Standardized Mean Difference Estimates Can Vary Widely Depending on the Methods Used, New Review Finds

In meta-analyses of outcomes that utilize multiple scales of measurement, a standardized mean difference (SMD) may be used. Randomized controlled trials may also use SMDs to help interpret the effect size for readers. Most commonly, the SMD reports the effect size with Cohen's d, a metric of how many standard deviations are contained in the mean difference within or between groups (e.g., an intervention caused the outcome to increase or decrease by x number of standard deviations, or the two groups were x number of standard deviations different from one another with regards to the outcome). This is typically done by dividing the difference between groups, or from pretest to posttest in a single group, by some form of standard deviation (e.g., pooled standard deviation at baseline, posttest, or the standard deviation of change scores). Cohen's d is often utilized because a general rule of interpretation has been suggested: 0.2 is a small effect, 0.5 is a medium-sized effect, and 0.8 is large.
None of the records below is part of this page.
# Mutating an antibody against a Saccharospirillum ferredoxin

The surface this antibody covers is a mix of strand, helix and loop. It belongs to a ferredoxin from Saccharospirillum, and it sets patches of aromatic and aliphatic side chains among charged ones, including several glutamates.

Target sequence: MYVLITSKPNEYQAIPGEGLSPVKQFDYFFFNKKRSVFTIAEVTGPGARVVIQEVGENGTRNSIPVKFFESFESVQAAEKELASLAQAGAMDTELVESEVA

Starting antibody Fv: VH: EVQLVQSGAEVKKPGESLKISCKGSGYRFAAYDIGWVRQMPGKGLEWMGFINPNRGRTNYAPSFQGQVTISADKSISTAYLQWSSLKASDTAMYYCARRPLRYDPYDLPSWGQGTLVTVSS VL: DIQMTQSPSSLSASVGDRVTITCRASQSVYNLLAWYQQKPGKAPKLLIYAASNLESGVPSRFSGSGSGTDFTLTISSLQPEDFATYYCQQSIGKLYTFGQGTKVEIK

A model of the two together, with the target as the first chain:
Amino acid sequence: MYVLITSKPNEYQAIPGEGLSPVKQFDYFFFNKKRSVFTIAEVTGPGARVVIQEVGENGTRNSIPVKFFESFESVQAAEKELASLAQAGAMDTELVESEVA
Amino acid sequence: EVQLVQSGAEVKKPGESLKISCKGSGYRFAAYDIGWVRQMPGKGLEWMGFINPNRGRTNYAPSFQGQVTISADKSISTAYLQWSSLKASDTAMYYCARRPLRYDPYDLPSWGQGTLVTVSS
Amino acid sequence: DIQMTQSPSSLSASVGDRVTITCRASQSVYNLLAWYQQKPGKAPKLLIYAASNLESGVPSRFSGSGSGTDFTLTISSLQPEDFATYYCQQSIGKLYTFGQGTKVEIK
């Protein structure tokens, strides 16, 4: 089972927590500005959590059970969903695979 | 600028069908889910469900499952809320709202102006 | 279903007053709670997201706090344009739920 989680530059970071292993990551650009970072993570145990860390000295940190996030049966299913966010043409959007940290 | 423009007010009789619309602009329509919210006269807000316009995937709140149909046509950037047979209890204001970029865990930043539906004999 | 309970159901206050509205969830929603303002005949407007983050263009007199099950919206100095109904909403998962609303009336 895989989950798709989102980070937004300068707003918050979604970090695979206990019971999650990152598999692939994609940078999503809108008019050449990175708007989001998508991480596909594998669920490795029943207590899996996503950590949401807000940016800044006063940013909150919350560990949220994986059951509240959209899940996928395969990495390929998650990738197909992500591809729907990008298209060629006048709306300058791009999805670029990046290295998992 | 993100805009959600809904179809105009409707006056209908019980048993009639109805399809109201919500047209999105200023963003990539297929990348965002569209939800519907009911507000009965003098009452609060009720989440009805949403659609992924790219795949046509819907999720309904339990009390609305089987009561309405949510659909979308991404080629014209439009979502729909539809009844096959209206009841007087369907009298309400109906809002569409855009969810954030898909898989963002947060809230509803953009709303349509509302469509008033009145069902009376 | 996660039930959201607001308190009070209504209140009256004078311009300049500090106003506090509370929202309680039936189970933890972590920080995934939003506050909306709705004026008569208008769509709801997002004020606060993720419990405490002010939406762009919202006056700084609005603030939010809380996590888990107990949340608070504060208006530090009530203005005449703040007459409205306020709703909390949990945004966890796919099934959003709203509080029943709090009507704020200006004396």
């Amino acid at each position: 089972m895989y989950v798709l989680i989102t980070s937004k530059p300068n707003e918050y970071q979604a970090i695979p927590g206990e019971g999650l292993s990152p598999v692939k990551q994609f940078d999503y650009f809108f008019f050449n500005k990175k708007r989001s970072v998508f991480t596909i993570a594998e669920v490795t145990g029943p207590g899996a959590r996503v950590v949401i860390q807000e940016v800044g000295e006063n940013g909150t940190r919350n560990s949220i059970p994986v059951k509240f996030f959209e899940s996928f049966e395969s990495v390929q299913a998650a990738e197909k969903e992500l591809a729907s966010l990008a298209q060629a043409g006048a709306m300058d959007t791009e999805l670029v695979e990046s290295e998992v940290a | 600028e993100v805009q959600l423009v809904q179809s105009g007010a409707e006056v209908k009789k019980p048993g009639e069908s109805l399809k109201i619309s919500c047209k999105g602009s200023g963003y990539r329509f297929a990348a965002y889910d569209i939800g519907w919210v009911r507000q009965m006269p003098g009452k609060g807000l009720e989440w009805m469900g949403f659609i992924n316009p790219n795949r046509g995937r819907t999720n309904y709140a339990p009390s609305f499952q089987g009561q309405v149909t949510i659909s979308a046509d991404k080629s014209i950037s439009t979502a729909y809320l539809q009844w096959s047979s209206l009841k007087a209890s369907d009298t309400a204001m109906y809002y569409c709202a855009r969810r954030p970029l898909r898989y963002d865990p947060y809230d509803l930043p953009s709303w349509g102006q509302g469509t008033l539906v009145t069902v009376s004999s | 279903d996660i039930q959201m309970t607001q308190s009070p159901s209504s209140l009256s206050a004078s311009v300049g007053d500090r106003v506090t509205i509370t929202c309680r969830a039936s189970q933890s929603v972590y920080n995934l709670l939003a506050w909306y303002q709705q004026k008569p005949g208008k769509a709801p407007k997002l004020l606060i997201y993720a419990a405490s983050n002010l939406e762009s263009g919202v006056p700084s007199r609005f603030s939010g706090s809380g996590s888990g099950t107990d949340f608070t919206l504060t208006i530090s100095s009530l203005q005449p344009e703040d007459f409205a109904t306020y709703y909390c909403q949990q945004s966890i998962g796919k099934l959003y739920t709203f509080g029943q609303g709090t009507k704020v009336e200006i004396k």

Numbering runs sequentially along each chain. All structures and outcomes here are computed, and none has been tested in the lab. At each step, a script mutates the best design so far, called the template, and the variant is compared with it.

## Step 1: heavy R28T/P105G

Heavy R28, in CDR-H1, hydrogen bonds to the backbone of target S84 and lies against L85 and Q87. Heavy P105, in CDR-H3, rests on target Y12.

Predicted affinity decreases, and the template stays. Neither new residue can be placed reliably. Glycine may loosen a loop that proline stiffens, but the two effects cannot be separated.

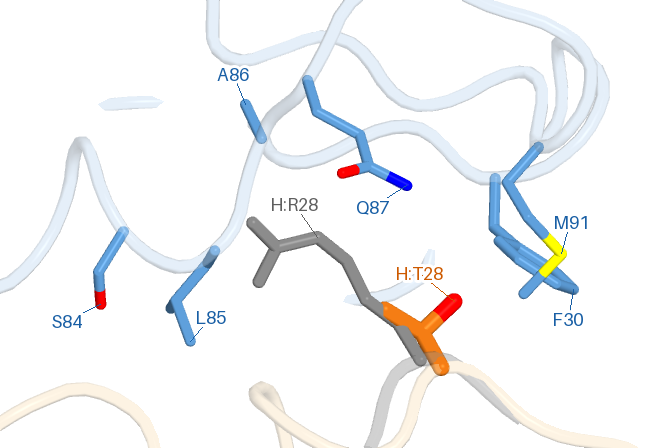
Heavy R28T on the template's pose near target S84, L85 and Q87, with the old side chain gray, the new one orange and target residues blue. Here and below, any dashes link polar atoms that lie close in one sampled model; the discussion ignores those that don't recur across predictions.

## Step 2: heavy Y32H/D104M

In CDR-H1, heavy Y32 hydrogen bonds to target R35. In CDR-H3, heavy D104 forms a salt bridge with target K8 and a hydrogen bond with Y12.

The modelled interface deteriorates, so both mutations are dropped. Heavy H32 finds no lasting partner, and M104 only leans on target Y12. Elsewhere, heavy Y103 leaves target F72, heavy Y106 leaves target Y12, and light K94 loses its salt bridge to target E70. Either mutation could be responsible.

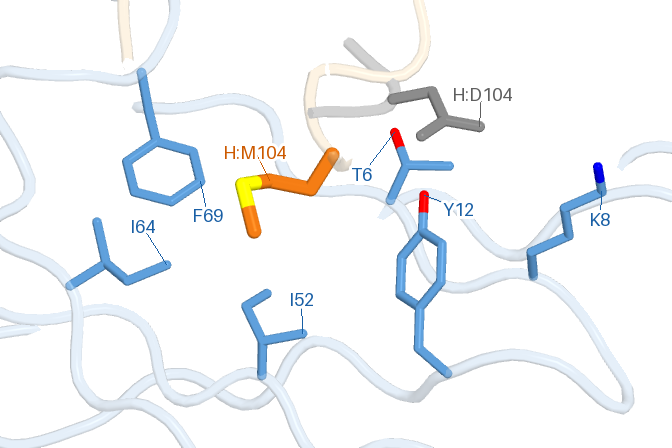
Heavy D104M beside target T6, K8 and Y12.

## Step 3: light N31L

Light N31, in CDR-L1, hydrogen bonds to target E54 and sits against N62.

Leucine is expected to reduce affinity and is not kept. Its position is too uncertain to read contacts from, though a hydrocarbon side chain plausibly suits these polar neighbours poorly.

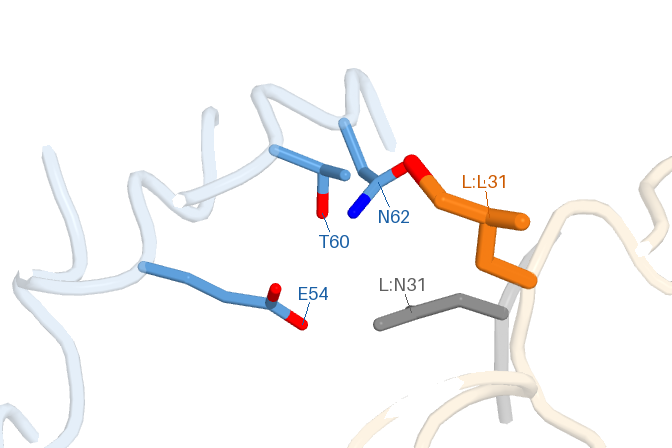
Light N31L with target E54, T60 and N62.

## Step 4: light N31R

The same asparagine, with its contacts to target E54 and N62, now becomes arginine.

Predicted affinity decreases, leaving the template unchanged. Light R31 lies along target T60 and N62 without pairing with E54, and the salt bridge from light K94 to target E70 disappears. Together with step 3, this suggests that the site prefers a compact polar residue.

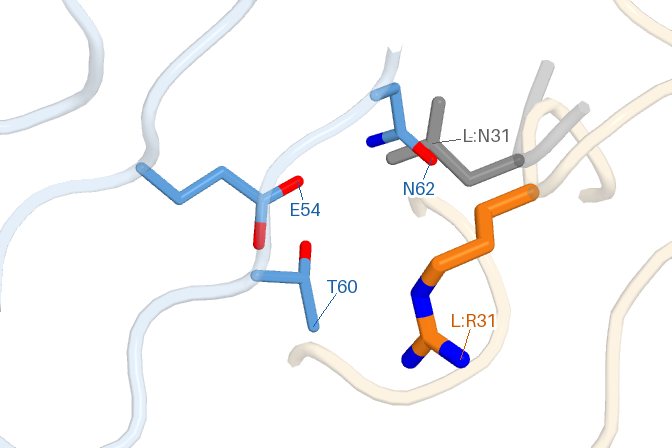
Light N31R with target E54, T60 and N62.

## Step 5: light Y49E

However, there are multiple ways to approach the calculation of SMDs, and these may result in varying interpretations of the size of the effect. To further investigate this, Luo and colleagues recently published a review of 161 articles using SMDs and the way they can be calculated. Of the 161 randomized controlled trials published since 2000 and reporting outcomes with some form of SMD, the authors calculated potential between-group SMDs using reported data and up to seven different methodological approaches.

Some studies reported more than one type of SMD, meaning that 171 total SMD approaches were reported across the 161 studies. Of these, 34 (19.9%) did not describe the chosen method at all, 84 (49.1%) reported but in insufficient detail, and 53 (31%) reported the approach in sufficient detail. The confidence interval was only reported for 52 (30.4%) of SMDs. Of the 161 individual articles, the rule for interpretation was clearly stated in only 28 (17.4%). 

The most common method of calculating SMD was using a standard deviation of baseline scores, seen in 70 (40.9%) of studies. Meanwhile, 30 (17.5%) used posttest standard deviations and 43 (25.1%) used the standard deviation of change scores.

Figure displaying the variability of SMD estimates across 161 included studies. Click to enlarge.

Of all the potential ways to calculate SMD, the median article varied by 0.3 - which could potentially be the difference between a "small" and "moderate" or "between a "moderate" and "large effect size for Cohen's d using Cohen's suggested rule of thumb. The studies with the largest variation tended to have smaller sample sizes and greater reported effect sizes.

This work raises an important point, which is that while no one method for the calculation of SMDs is considered superior to another, if calculation approaches are not prespecified by researchers, different methods could be tried until the most impressive effect size is reached. To help prevent these issues, the authors suggest prespecifying the analytical approach and reporting SMDs together with raw mean differences and standard deviations to further aid interpretation and provide context. 

Luo, Y., Funada, S., Yoshida, K., et al. (2022). Large variation existed in standardized mean difference estimates using different calculation methods in clinical trials. J Clin Epidemiol 149: 89-97. Manuscript available at the publisher's website here.